Mukami Gitau who works for AgroCares Limited and whose innovation is the portable handheld scanner that is able to test soils at the farm, said within ten minutes of testing a farmer’s soil, they can be able to get the status, what nutrients it needs for a farmer to get good quality of their crop.
“We use the hand held scanner by placing it top of the soil, the beams here reflect on the soil, and then through what we call electronic magnetic waves, it is able to pick up the nutrients from the soil, and speak to a cloud database, already based on a calibrated, soil data that we have for Kenya, and it’s able to tell you, what you need, what nutrients you need to apply in that particular field, based for instance on banana, so that you can be able to see an increased production,” she explained.
Gitau advised that the tool might not be for the farmer per se to do but a field extension officer or an agronomist can be able to walk with the tool and be able to test the farmer’s soil and also interpret the results to the farmer.
Having worked with KALRO in the project, Gitau recommended that the government should invest in the soil scanner as it is a more strategic tool in the sense that it generates data that is very key to the government in terms of production and fertilizer trends as well as be able to assist local farmers access the fertilizer relevant to the needs of the area.
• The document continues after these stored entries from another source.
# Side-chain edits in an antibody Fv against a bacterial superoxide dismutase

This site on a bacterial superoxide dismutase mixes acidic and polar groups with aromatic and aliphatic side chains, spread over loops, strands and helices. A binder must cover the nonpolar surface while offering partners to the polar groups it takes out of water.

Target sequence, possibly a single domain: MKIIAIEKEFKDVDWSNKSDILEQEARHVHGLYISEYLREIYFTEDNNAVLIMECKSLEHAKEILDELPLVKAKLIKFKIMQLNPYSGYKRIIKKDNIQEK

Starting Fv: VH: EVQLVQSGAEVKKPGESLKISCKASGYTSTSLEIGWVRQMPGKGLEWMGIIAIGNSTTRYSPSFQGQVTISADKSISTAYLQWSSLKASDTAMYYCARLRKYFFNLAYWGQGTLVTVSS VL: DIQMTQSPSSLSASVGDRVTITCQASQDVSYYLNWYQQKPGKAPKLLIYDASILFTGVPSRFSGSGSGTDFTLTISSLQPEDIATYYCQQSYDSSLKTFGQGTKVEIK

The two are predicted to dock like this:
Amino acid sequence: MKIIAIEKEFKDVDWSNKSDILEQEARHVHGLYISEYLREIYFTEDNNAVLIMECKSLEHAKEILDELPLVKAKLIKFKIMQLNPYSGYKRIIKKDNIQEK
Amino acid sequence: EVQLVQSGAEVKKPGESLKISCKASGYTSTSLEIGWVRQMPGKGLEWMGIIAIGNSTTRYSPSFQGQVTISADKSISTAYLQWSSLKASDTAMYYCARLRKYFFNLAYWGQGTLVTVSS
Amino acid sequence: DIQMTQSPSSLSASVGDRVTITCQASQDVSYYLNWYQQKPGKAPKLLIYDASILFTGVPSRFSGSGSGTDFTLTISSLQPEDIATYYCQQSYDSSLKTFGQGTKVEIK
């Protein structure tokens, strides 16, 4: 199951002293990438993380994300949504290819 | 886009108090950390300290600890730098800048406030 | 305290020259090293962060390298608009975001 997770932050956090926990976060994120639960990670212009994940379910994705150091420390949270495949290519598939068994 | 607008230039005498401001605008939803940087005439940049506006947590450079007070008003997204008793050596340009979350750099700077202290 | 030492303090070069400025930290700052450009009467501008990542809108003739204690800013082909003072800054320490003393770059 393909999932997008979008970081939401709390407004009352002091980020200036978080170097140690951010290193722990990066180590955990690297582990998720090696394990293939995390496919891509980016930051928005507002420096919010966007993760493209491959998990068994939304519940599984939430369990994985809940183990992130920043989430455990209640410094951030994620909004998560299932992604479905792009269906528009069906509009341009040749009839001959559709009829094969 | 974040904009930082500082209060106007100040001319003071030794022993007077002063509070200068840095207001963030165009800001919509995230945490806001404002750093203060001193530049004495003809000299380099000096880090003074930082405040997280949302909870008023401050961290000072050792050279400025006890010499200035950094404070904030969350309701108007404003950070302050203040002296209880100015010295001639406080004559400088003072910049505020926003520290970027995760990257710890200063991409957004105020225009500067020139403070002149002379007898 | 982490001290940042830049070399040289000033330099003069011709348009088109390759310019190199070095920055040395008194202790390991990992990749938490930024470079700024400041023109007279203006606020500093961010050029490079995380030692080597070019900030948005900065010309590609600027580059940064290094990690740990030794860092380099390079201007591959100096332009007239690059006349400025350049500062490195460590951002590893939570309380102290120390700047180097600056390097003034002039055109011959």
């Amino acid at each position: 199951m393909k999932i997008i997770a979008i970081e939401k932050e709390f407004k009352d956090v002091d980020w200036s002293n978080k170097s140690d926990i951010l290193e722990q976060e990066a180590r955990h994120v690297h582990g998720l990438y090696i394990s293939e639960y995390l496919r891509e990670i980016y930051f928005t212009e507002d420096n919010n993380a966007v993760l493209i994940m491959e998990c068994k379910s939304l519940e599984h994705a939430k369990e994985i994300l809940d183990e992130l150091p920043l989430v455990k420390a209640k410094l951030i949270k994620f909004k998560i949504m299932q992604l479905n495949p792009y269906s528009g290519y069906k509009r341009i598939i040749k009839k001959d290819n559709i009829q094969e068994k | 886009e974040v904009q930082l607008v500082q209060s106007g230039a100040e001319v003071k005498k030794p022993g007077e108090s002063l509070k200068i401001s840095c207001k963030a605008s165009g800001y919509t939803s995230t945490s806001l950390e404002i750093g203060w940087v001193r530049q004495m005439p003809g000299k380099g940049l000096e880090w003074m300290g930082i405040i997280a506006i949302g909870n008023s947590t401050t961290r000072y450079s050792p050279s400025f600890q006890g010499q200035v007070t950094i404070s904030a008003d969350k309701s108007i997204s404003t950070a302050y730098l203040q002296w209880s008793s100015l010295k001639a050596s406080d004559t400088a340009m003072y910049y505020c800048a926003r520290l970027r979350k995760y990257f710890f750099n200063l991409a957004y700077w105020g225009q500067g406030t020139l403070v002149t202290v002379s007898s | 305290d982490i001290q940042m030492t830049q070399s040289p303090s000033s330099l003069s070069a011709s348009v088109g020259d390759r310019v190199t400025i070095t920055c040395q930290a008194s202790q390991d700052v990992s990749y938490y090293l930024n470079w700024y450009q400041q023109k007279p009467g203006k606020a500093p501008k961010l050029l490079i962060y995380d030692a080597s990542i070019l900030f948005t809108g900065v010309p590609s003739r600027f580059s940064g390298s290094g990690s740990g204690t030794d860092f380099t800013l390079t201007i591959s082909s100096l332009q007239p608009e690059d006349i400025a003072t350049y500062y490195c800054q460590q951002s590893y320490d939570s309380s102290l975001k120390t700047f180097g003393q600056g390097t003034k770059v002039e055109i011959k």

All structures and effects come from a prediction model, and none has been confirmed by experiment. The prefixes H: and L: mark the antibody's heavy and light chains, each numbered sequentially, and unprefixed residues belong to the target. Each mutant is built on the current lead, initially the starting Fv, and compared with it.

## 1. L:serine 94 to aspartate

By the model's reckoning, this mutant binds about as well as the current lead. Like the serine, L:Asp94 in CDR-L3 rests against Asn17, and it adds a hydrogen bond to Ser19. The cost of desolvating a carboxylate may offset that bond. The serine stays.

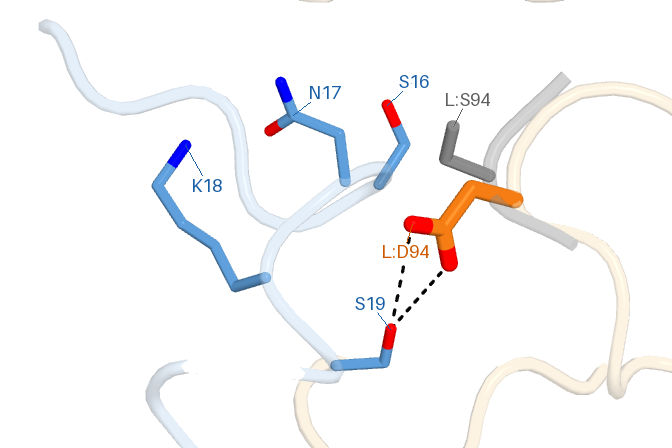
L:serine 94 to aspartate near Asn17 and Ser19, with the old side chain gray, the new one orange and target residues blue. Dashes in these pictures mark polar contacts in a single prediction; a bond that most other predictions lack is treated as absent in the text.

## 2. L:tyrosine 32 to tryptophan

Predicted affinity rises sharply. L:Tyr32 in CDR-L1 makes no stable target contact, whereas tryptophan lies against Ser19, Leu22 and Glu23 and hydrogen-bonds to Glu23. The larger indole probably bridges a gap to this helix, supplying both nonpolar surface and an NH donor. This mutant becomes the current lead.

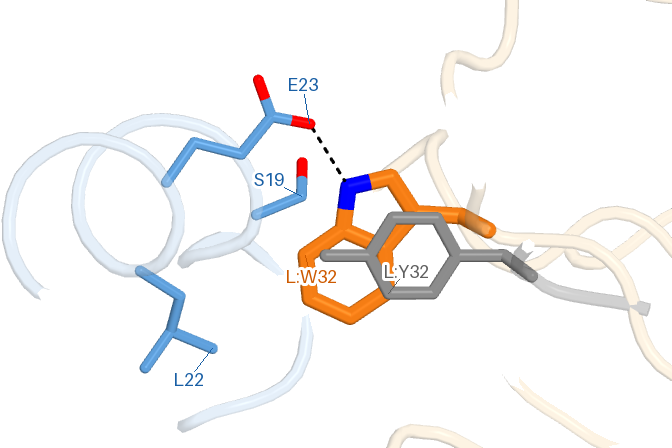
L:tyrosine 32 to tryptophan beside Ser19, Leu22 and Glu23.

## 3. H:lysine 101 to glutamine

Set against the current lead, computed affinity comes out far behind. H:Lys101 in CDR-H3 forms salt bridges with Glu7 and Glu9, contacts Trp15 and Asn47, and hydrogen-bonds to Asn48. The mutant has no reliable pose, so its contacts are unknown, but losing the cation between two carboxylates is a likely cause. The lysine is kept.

Rose Chepkwony, a farmer from Lariat Village, Kericho County, and whose land was used for experimental treatments, said she had been farming for over 20 years but never for once used to test her soil before planting.
“When KALRO came in 2020 and taught us about soil testing so that we can know what is lacking and what is needed, I allowed them to test my soil and they also gave me the bananas to plant by using five treatments so that we can compare,” she said.
Chepkwony explained once tested, most of their soil were found to be very acidic and KALRO assisted in giving them the type of fertilizer and manure needed for their kind of soils.
“Since the right ingredients were put in the soil, we have seen a lot of improvement in our Banana and you cannot compare for example, the wet chemistry recommendation which is giving us a very huge banana,” she said.
Chepkwony said that if KALRO adopted the scanner which ensures testing within the farm and getting the results within a short time, it will be helpful to farmers as it will cut on their expenses and will not have a farmer who wants to test their soil travel all the way to KALRO Kabete.
In Kericho where the field day was held, banana cultivation is practiced by 41-60 percent of the population for subsistence and commercial purposes. The area under banana cultivation is about 423 ha, valued at about Sh350 million and is mainly grown in the lower altitude sub-counties, of Ainamoi, Sosiot and parts of Cheplanget and Kiptere.
KALRO’s obligation in KSCAP is to facilitate 24 counties in the country to upscale climate resilient technologies, innovations, and management practices (TIMPS) to achieve triple-wins of increased productivity, enhanced resilience, and reduced greenhouse emissions.